About 300 fighter jets, including the Air Force's Thunderbirds, will begin flying again.
Since April, about a third of the Air Force's combat flying fleet has been grounded due to federal spending cuts. The Air Force won a temporary reprieve from the cuts, which will allow the jets to begin flying again.
Congress gave the Air Force and other agencies the power to re-allocate money within their budgets. The Air Force on Monday decided to reinstate $208 million to restore the flights.
Related: 650,000 defense employees start furloughs
The move also affects the grounded Thunderbirds. They resume training with hopes of performing aerial shows next year. There will be no Thunderbird shows this year.

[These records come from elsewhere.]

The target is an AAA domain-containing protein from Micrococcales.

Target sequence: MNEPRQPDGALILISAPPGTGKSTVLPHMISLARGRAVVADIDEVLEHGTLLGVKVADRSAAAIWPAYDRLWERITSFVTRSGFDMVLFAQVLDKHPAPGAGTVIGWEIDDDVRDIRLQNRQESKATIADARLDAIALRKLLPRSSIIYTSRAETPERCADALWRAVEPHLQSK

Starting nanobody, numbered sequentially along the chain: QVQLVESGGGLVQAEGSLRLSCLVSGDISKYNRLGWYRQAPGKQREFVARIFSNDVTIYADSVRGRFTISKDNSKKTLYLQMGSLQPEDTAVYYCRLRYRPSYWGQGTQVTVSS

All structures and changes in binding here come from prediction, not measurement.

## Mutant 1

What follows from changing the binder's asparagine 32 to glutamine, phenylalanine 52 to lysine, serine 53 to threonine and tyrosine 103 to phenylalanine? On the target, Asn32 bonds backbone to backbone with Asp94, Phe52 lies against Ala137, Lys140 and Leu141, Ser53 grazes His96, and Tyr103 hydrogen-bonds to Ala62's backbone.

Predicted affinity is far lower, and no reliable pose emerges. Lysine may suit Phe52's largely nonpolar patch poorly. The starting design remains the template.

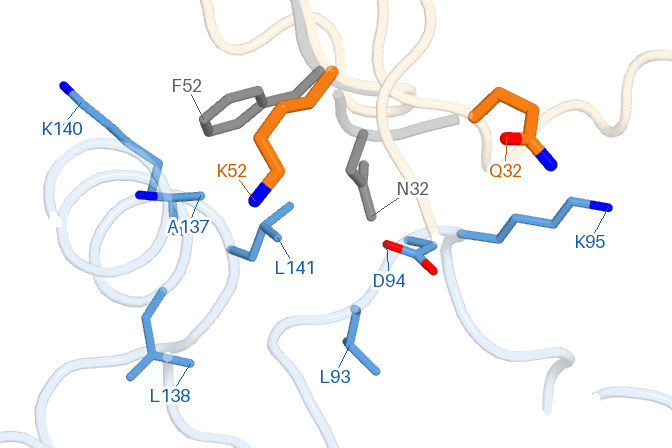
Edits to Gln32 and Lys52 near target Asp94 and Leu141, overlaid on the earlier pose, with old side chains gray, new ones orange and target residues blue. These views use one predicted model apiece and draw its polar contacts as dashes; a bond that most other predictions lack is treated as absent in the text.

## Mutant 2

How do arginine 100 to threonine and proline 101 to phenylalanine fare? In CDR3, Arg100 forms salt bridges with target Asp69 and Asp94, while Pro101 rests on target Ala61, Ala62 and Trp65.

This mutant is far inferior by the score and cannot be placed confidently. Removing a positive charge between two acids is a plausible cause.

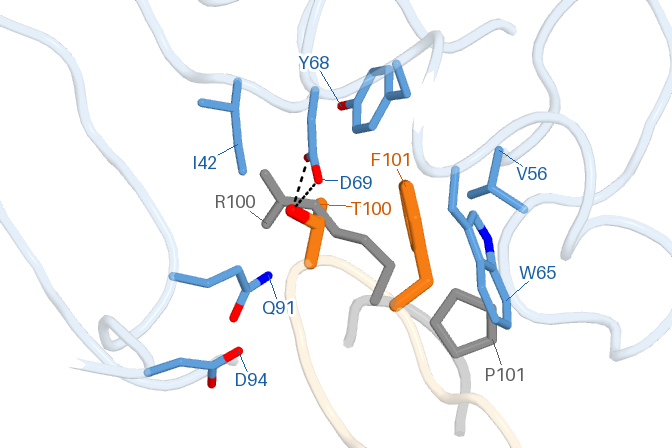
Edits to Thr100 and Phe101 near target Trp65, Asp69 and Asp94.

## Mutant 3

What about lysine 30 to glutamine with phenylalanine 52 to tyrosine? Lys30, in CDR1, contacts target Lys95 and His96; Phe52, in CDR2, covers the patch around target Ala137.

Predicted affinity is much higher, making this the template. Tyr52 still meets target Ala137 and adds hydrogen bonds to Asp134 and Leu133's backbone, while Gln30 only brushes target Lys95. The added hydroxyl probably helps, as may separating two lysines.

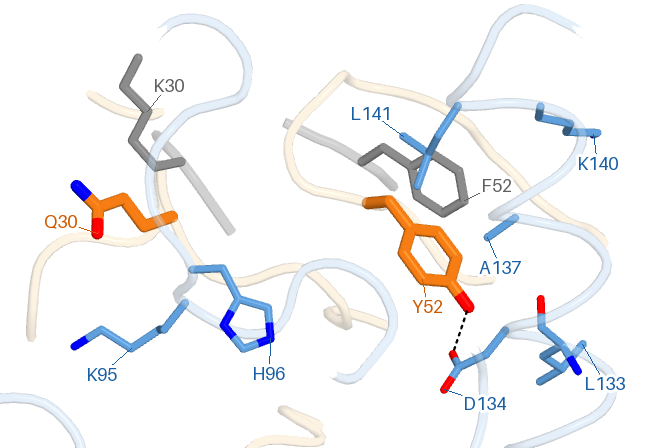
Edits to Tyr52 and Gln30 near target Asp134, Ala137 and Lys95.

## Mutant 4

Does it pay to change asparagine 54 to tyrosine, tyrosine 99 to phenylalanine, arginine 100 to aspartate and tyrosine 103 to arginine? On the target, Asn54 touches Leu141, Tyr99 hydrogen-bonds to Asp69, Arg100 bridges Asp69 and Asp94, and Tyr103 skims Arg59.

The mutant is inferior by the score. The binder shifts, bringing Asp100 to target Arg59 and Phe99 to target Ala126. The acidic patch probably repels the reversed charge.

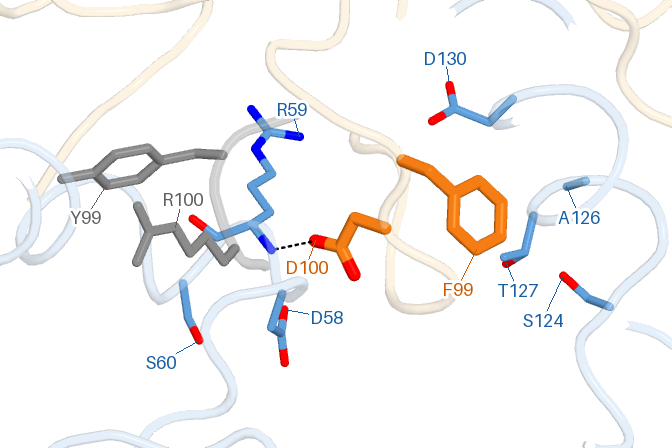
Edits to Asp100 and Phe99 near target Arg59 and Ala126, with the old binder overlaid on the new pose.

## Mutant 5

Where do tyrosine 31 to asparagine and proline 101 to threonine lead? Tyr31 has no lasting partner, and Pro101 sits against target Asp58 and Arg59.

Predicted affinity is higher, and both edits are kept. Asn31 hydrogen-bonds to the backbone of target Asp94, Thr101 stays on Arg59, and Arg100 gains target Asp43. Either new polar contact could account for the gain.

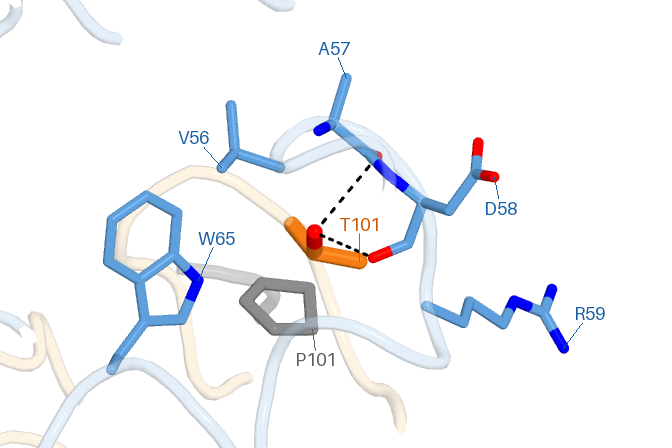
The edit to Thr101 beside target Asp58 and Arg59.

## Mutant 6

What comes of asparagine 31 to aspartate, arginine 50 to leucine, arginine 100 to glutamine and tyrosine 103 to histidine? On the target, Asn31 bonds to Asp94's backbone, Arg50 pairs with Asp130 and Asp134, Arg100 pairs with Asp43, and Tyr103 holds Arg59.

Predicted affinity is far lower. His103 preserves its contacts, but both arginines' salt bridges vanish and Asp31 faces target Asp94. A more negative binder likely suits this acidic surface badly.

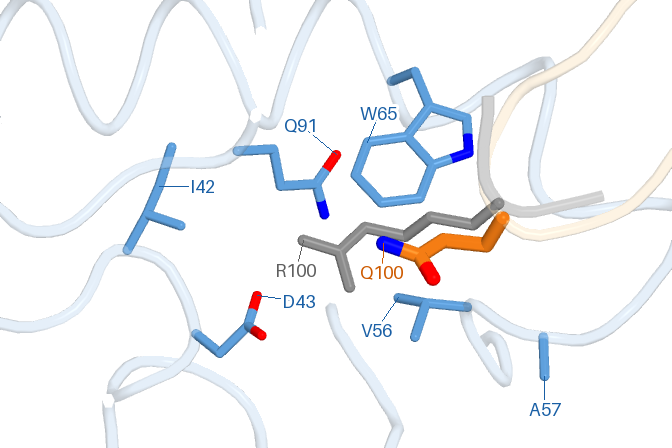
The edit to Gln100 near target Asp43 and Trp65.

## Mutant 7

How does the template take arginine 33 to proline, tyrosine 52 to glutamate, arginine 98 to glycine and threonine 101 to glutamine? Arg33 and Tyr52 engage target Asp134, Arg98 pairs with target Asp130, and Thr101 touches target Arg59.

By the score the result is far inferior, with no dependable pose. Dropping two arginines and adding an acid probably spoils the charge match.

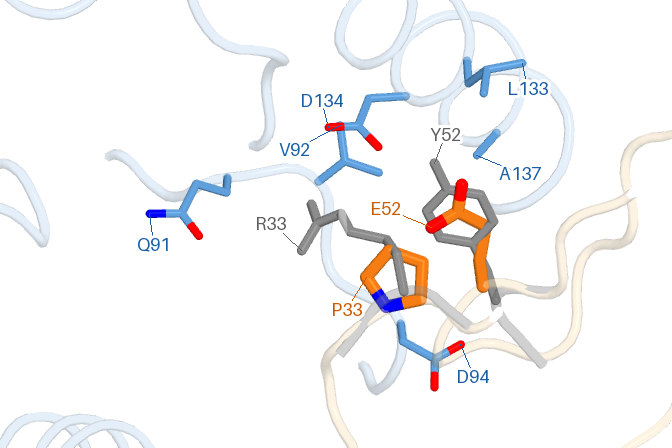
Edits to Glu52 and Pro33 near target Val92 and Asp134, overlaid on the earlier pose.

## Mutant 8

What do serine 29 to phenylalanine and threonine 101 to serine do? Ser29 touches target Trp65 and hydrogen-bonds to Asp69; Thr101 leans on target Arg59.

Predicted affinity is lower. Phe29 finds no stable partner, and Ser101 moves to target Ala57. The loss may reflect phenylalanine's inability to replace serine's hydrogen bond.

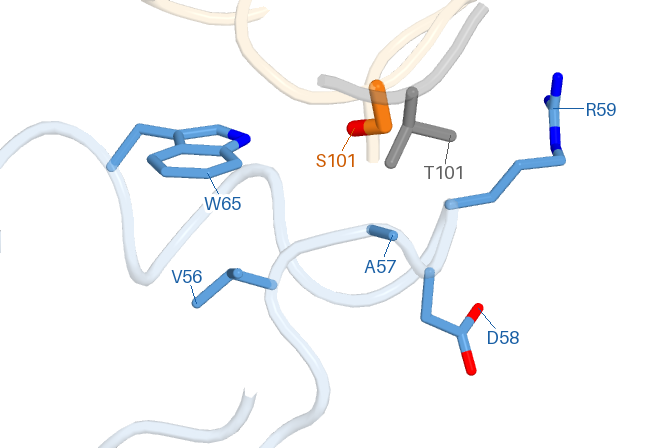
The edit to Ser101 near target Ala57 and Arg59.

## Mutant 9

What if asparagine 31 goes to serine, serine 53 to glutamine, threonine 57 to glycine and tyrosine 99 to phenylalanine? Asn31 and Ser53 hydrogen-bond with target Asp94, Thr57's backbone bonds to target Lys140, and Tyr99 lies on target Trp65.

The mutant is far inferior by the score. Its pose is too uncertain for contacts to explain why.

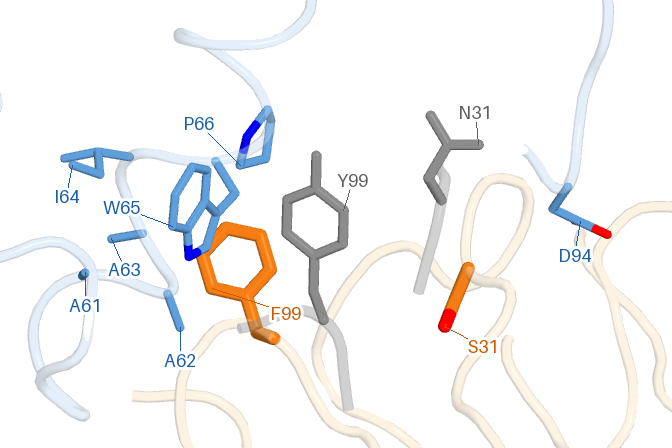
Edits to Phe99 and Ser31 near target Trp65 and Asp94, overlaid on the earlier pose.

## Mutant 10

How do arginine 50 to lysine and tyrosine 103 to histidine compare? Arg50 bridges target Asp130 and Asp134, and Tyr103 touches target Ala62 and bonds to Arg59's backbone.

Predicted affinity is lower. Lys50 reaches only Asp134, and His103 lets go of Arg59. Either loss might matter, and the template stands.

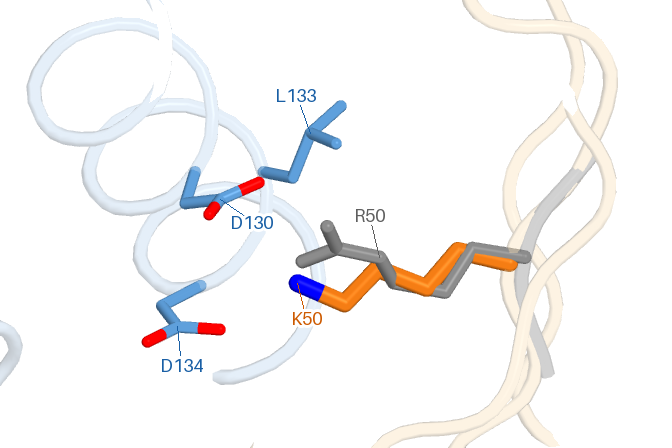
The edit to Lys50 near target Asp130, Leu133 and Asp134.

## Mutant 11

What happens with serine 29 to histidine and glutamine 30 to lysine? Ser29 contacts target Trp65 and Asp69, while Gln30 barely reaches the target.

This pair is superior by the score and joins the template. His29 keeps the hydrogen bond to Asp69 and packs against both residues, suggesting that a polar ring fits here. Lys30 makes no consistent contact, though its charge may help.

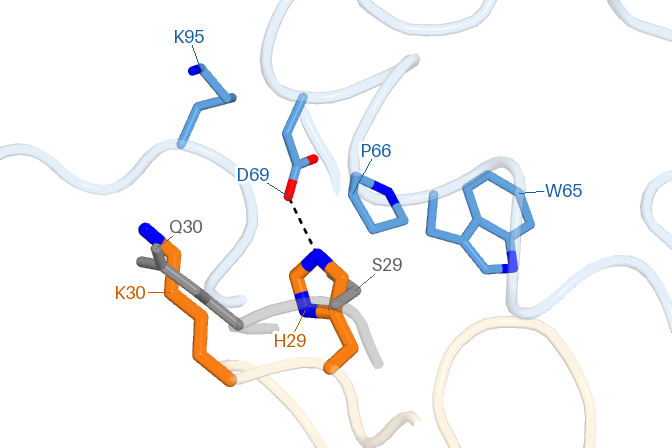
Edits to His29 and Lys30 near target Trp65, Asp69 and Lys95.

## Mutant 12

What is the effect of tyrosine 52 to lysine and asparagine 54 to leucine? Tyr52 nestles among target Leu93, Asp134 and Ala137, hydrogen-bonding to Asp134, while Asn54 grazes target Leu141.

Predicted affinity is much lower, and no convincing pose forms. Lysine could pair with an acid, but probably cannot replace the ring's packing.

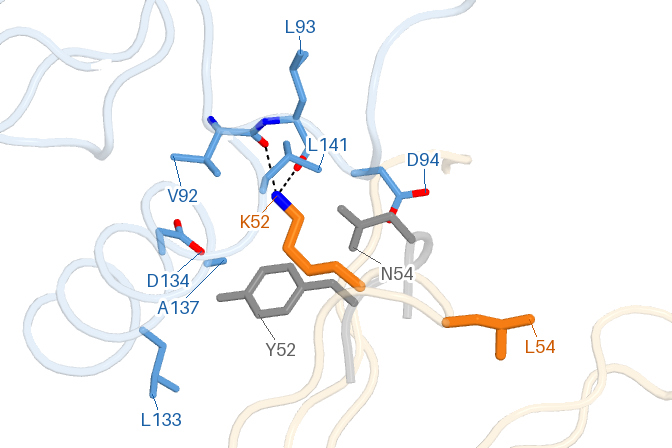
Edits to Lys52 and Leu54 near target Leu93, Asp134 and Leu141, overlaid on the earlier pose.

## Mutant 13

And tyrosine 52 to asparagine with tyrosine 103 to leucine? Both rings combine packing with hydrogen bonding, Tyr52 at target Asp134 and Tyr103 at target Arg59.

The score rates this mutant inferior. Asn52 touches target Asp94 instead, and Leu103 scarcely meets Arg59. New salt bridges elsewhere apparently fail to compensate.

Air Force leaders called the move a step in the right direction but warned that budget cuts have left the military agency less prepared for crisis, especially since federal funding for next year is also precarious. The latest move only restores the flights until Oct. 1, when the current fiscal year ends.
"Budget uncertainly makes it difficult to determine whether we'll be able to sustain a fully combat-ready force," said Gen. Mike Hostage, commander of Air Combat Command.
The Pentagon is the largest federal employer, with a budget of $680 billion. It has faced the lion's share, or $40 billion of the $85 billion in federal spending cuts, that kicked in on March 1.
Some 650,000 civilian defense workers have started taking furloughs, or one unpaid day off each week, since early July.
The move has no effect on the Navy's Blue Angels aerial performance, which has also been grounded and will remain so for the remainder of the fiscal year.
Republican Sen. John McCain, from Arizona, called the solution a "band-aid" that "cannot be sustained." McCain called for the president and lawmakers to find a way to end forced spending cuts.
"The Air Force is cutting hundreds of millions of dollars from important programs so that it can continue to fund the minimum acceptable amount of training for combat squadrons," he warned.